- _What to work on_
Could you set down exactly the lines of the data below, starting at the one that holds "Where does T33W/L56V/F58I/K105T" and ending at the one that holds "F58I and L56V", both included, and only those?

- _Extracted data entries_
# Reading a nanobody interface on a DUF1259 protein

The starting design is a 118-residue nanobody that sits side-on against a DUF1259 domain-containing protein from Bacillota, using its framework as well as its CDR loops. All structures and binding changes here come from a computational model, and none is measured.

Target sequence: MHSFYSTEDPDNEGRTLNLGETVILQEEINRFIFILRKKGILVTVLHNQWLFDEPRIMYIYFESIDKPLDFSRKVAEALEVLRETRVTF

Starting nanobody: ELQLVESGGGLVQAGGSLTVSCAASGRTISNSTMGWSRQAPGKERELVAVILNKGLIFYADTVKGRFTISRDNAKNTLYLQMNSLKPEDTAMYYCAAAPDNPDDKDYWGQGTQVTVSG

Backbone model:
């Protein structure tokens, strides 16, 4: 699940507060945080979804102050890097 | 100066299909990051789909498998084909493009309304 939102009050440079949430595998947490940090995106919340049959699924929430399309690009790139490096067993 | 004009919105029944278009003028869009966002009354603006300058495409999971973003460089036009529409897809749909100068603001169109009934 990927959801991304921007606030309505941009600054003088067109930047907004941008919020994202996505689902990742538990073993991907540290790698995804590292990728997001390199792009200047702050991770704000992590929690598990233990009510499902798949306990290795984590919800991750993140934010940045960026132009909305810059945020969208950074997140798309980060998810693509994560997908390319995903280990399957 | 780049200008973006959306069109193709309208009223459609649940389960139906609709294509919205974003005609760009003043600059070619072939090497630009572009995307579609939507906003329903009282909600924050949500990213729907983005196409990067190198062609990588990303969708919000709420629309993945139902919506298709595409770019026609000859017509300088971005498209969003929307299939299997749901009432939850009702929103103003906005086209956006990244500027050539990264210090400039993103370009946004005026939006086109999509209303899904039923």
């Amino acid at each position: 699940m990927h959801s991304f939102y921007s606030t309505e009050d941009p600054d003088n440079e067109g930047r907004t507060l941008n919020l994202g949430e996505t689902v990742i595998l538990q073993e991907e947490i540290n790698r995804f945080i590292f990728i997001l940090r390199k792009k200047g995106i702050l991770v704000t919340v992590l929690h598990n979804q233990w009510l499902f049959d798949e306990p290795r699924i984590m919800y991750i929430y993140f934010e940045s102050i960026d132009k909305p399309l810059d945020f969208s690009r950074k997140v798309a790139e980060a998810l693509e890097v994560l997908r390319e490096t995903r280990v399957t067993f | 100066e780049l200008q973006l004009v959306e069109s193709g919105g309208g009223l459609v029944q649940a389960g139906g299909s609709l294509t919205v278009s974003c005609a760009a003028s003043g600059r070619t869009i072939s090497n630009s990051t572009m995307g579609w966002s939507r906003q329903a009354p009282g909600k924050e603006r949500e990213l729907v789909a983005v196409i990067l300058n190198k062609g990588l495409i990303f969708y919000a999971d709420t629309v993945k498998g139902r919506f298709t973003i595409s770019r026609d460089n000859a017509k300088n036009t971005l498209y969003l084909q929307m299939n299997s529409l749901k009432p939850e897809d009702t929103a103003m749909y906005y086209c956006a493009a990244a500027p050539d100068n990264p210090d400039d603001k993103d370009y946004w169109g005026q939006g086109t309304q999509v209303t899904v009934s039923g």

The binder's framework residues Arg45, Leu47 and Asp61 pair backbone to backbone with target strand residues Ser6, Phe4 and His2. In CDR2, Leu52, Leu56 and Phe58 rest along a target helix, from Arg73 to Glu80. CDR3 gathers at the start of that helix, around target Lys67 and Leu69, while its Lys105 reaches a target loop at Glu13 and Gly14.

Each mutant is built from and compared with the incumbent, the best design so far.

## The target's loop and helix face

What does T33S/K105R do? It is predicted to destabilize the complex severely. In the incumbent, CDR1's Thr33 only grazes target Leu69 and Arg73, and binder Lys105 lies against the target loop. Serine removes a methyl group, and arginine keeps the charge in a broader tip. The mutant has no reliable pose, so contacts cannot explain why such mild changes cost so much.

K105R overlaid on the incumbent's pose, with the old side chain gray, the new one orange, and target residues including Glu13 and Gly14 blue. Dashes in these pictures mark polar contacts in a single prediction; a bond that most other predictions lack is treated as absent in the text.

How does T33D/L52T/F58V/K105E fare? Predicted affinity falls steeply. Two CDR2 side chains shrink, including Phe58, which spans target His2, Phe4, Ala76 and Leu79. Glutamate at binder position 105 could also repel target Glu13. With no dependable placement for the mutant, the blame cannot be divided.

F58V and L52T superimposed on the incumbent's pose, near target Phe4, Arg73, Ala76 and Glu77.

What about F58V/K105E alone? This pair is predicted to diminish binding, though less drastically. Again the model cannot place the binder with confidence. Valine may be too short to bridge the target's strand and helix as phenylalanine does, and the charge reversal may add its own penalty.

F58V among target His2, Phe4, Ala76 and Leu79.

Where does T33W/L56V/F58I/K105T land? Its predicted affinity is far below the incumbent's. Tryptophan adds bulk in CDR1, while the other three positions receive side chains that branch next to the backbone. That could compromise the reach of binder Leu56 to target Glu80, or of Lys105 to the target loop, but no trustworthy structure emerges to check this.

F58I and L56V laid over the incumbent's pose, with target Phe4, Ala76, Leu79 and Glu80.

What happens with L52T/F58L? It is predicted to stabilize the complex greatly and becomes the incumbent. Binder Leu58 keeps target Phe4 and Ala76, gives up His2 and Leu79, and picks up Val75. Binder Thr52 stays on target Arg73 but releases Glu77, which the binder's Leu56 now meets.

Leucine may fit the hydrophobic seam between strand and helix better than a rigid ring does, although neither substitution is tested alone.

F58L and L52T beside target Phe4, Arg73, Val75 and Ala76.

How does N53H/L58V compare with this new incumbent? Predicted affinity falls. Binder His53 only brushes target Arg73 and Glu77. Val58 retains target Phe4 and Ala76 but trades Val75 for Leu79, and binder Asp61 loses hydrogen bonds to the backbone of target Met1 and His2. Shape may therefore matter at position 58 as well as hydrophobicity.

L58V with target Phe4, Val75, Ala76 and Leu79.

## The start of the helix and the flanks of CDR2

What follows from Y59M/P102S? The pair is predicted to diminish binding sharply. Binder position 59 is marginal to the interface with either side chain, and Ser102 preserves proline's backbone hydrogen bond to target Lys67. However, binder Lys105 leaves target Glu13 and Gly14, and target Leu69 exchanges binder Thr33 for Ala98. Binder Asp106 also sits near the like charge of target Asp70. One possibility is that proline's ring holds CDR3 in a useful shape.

- _Solution for this exercise_
Where does T33W/L56V/F58I/K105T land? Its predicted affinity is far below the incumbent's. Tryptophan adds bulk in CDR1, while the other three positions receive side chains that branch next to the backbone. That could compromise the reach of binder Leu56 to target Glu80, or of Lys105 to the target loop, but no trustworthy structure emerges to check this.

F58I and L56V laid over the incumbent's pose, with target Phe4, Ala76, Leu79 and Glu80.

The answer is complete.